Trouble Makers (光荣的愤怒 (光榮的憤怒, Guāngróngde fènnù, Glorious Indignation)) is a 2006 black comedy film written and directed by Cao Baoping. It was Cao's solo directorial debut, though Cao had previously co-directed the film Absolute Emotion in 2001. Based on Que Diwei's novella, "Village Operation," which was published in a magazine in 2000, Trouble Makers had difficulty traversing the Chinese censors and often found itself lacking funds until 2005. As a result, Cao eventually inserted a happy ending that differed from ending in the original novella.

== Plot ==
Trouble Makers tells the story of four simple men living in Black Well Village (in rural Yunnan province) who decide to finally run the criminal Xiong Brothers out of their homes. The Xiongs have managed to build a criminal "empire" in the small town even managing to elect themselves the mayor and official accountant of Black Well Village. Two other brothers enforce the Xiongs' will with violence and intimidation. The brothers, known by the political-infused moniker, the Gang of Four, smuggle salt and generally terrorize the villagers of Black Well.

When Ye Guangrong, the nerdy and nervous local party secretary has had enough, he rounds up several other oppressed villagers including Tugua, an account, and Dawang, whose wife was raped by one of the brothers, to clean up the village.

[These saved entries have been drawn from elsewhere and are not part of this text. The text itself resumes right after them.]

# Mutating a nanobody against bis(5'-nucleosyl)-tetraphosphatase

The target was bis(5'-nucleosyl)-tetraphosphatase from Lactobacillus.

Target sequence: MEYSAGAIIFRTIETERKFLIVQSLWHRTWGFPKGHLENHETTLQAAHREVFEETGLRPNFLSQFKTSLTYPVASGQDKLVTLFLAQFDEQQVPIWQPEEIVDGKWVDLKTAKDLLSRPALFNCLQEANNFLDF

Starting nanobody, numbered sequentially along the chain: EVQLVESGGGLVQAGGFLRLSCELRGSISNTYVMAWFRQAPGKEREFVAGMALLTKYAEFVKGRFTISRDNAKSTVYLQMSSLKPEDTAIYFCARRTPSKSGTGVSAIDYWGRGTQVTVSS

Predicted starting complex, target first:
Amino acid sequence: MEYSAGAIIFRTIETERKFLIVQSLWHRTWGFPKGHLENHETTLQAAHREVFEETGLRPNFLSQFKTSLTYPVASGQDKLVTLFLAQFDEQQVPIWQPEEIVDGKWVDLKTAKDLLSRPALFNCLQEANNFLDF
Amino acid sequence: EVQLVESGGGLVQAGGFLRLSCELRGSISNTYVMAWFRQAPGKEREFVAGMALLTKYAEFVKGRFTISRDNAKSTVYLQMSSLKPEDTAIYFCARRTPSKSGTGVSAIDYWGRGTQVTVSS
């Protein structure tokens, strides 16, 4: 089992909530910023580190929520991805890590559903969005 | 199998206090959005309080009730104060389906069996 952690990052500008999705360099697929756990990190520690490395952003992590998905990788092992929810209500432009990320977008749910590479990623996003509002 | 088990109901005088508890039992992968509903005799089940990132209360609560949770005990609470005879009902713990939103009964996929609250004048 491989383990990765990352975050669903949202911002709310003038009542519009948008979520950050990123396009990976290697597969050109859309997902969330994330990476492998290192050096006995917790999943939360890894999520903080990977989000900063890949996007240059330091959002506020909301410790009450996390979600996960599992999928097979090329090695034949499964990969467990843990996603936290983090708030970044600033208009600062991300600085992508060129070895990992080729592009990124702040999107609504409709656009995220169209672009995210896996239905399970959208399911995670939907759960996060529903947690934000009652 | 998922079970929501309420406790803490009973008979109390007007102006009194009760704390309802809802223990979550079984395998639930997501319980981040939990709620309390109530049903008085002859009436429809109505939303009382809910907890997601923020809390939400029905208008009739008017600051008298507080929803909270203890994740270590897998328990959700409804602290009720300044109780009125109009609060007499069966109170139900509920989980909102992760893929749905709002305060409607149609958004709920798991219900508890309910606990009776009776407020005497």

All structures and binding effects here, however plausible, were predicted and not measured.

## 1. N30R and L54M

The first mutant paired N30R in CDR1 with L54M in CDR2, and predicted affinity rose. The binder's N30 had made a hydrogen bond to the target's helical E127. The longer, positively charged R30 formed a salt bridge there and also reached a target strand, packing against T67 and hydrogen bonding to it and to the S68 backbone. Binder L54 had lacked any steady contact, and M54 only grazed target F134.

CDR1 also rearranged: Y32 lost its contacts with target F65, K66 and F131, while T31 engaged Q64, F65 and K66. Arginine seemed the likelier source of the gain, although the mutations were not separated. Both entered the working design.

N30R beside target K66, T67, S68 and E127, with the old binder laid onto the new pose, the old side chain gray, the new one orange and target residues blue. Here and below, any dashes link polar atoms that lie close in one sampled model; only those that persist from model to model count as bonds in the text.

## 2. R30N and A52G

Guangrong and his vigilante's quickly find themselves over their heads. Hiring less than savory characters like "Dog Balls," a kung-fu obsessed buffoon, Guangrong and his men give themselves officious sounding military titles. As events spiral out of control, a confrontation between the dangerous Xiong Brothers and Guangrong's vigilantes seems inevitable.

== Cast ==
- Li Xiaobo as Xiong Brother No. 1, the eldest of the four brothers who terrorize Dragon Well Village.
- Kong Qingsan as Xiong Brother No. 2, the second eldest of the brothers, he has appointed himself as the village accountant.
- Wan Yanhui as Xiong Brother No. 3, the village's "mayor."
- Zhi Yu as Xiong Brother No. 4, the youngest of the brothers, and a spikey haired punk he serves as the brothers' enforcer.
- Wu Gang as Party Secretary Ye Guangrong, the a nervous low-level Communist official who leads the opposition to the gang
- Wang Shujun as Tugua, a cowardly accountant.
- Li Changyuan as Dawang, another villager who has been terrorized by the Xiongs
- He Yunqing as Shuigen
- Pu Xiaohu as Dog Balls, a local recruited by Guangrong who is obsessed with kung fu.

== Release ==
Trouble Makers was premiered in the small village in Yunnan where it was filmed. From there, it was screened at numerous international film festivals and received its United States Premiere at the New York Asian Film Festival on June 30, 2007. The year before, the film also premiered at several other boutique festivals, including the International Thessaloniki Film Festival, which focuses on first and second features. At the 2006 Shanghai International Film Festival, Trouble Makers won the jury prize at the Asia New Talent side-competition.